Book Project
Shaping an Interconnected World: Hamburg, Germany, and the Transformation of Interdependence, 1880-1974
Photo: Staatsarchiv Hamburg.
My book project, “Shaping an Interconnected World: Hamburg, Germany, and the Transformation of Interdependence, 1880-1974,” is a history of Germany’s political and economic interactions with the world told through the port city of Hamburg. The project uncovers unknown German enthusiasm for liberal internationalism in the interwar period; reveals how imperial collapse encouraged affinities between erstwhile free traders and the Nazi party; and shows how the renovation of German liberal imperialism provided the raw material for contemporary Germany’s position as a world power defined by economic might.
Beneath these findings is the discovery that Hamburg supplied a fulcrum for the transition from a world of economic integration knit together by formal empires to one of globalization contested by international orders, post-imperial powers, post-colonial states, and private firms.
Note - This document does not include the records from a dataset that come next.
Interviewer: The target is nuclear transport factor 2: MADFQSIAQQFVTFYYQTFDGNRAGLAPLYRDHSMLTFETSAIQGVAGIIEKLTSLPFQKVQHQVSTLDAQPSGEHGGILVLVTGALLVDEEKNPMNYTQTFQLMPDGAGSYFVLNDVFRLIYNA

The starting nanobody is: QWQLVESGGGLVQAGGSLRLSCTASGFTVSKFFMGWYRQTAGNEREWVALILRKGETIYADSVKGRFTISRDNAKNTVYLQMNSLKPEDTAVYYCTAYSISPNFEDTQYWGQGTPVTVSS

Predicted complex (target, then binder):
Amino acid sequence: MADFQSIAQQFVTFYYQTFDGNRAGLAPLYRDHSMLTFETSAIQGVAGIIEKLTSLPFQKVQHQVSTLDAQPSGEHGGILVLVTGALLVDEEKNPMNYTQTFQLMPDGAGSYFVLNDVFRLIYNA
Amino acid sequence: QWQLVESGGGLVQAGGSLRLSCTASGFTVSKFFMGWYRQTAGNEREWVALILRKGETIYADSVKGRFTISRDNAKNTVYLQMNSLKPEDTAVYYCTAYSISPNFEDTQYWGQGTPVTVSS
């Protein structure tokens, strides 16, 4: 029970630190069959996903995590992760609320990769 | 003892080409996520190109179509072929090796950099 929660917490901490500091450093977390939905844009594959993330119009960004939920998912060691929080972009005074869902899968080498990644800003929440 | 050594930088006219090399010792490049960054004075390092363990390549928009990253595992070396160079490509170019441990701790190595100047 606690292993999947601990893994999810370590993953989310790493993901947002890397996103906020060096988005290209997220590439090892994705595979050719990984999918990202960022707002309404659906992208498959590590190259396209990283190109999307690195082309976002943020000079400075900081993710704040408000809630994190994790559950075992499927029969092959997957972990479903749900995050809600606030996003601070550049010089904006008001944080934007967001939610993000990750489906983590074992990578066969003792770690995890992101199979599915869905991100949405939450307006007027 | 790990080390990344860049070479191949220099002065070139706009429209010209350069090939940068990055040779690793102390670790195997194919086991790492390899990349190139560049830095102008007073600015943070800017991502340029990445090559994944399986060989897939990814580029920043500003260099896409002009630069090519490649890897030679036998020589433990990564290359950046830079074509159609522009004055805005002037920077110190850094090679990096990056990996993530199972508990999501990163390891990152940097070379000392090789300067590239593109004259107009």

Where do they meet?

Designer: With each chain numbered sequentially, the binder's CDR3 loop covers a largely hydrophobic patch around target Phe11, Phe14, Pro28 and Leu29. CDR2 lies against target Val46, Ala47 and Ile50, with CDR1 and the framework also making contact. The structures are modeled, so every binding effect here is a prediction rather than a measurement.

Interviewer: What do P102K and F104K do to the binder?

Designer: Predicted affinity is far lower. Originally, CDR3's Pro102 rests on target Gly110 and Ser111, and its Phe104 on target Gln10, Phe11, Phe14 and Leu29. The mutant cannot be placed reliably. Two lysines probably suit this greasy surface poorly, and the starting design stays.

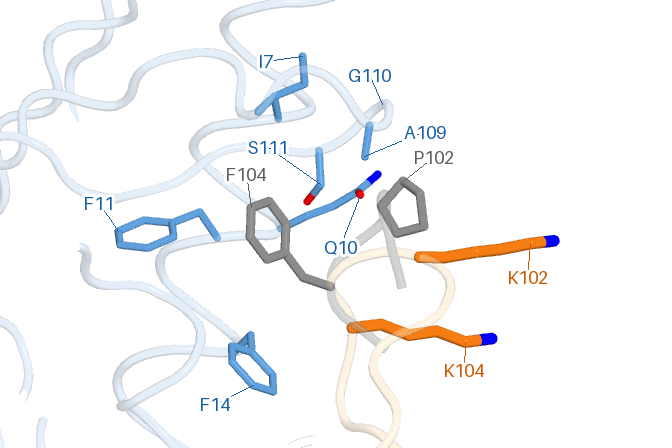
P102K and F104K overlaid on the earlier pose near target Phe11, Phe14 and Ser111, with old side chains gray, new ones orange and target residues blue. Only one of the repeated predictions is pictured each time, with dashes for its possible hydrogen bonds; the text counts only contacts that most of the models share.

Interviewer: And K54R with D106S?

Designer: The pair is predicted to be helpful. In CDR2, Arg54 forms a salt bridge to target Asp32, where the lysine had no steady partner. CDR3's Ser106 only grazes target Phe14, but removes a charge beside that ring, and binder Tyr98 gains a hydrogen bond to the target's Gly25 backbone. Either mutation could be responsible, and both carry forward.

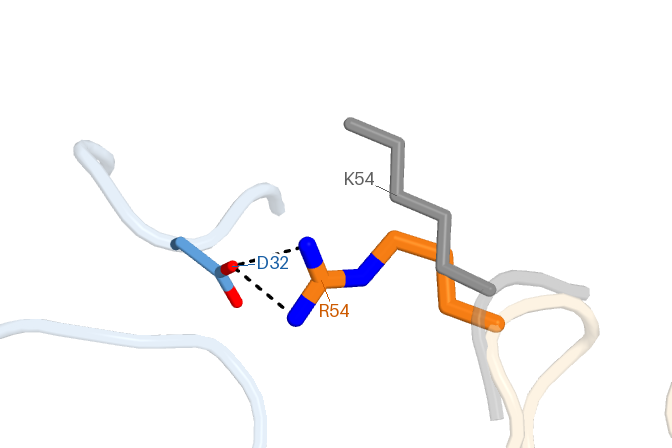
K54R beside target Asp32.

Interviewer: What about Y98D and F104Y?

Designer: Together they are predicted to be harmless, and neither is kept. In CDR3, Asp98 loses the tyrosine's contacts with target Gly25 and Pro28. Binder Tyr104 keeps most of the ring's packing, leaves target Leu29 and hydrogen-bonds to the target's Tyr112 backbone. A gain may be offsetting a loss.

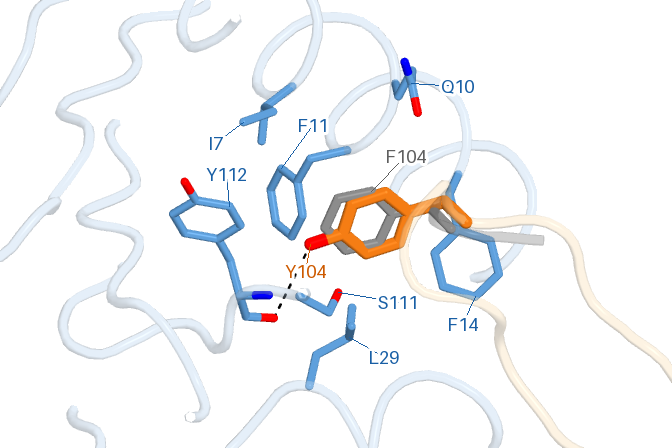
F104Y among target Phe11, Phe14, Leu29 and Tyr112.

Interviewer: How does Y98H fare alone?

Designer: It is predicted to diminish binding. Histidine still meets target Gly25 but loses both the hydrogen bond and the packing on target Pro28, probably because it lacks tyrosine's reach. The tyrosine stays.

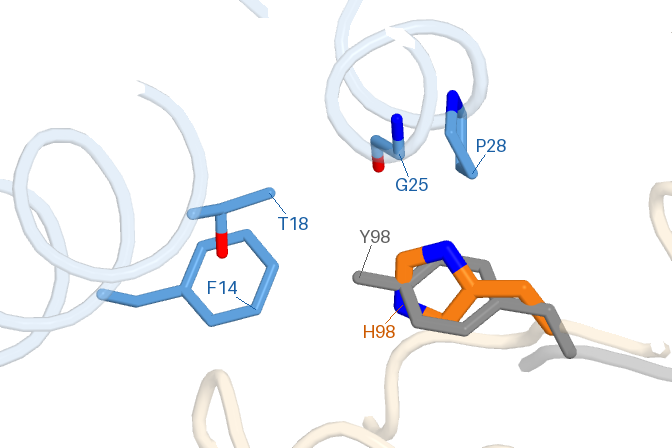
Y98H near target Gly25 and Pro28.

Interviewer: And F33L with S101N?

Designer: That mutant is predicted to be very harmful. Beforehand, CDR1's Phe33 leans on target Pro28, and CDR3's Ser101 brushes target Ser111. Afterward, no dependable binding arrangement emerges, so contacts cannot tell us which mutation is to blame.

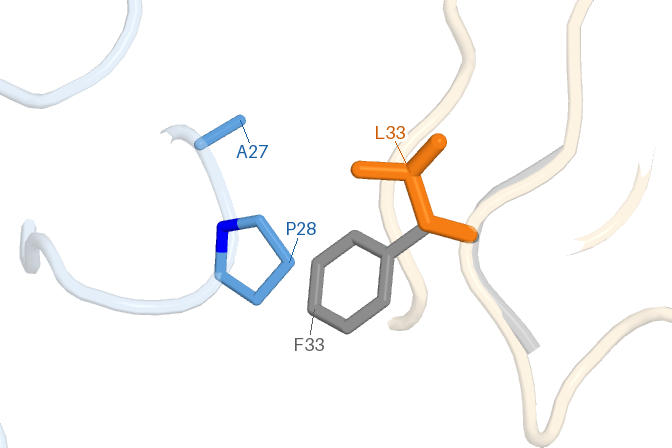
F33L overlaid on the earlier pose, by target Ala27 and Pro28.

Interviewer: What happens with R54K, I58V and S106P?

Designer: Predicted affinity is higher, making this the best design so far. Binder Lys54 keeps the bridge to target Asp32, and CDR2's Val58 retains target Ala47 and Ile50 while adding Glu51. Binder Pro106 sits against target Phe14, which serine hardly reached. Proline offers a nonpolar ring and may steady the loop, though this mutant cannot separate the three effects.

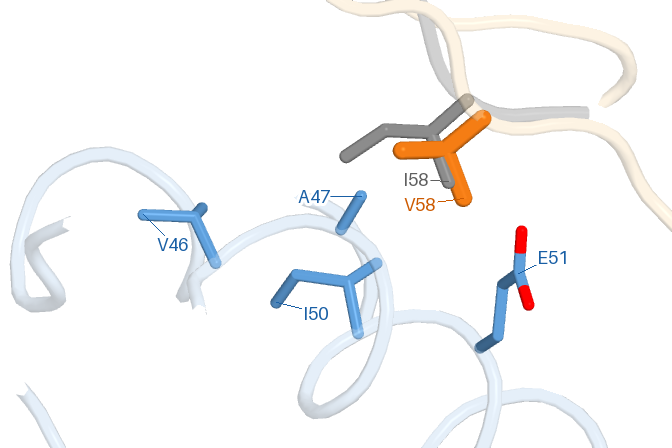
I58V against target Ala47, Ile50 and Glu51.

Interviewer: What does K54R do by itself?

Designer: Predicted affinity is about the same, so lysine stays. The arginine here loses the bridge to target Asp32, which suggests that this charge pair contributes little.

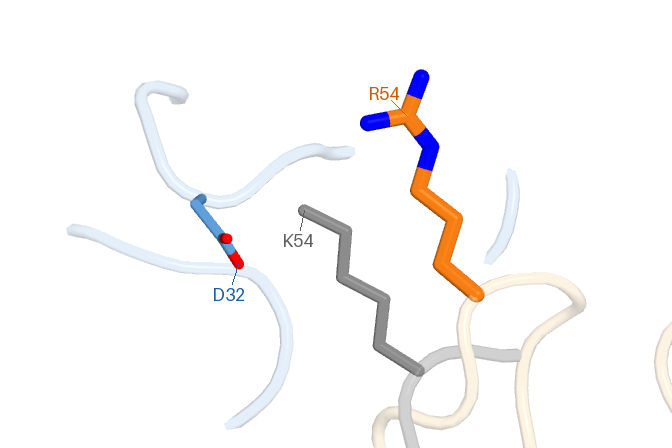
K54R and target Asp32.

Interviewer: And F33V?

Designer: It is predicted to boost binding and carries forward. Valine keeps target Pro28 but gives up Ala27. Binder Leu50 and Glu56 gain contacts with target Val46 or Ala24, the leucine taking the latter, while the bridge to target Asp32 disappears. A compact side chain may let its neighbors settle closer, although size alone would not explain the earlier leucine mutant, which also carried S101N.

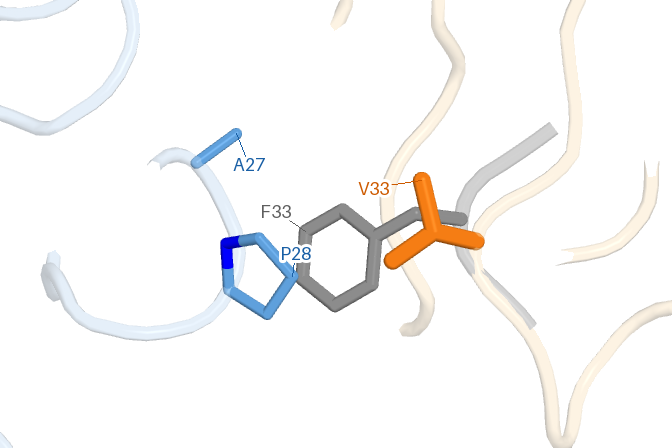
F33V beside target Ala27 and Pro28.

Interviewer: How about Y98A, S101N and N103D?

Hamburg’s merchant capitalists and politicians foresaw—and sought to manage—this transition, turning Hamburg into a seismic experiment in ordering interdependence after empire. This experiment in shaping an interconnected world, I argue, proved foundational not only for the Federal Republic of Germany, but also for the architecture of postwar global economic governance.
Photo: Stiftung Warburg Archiv, Hamburg Blankenese.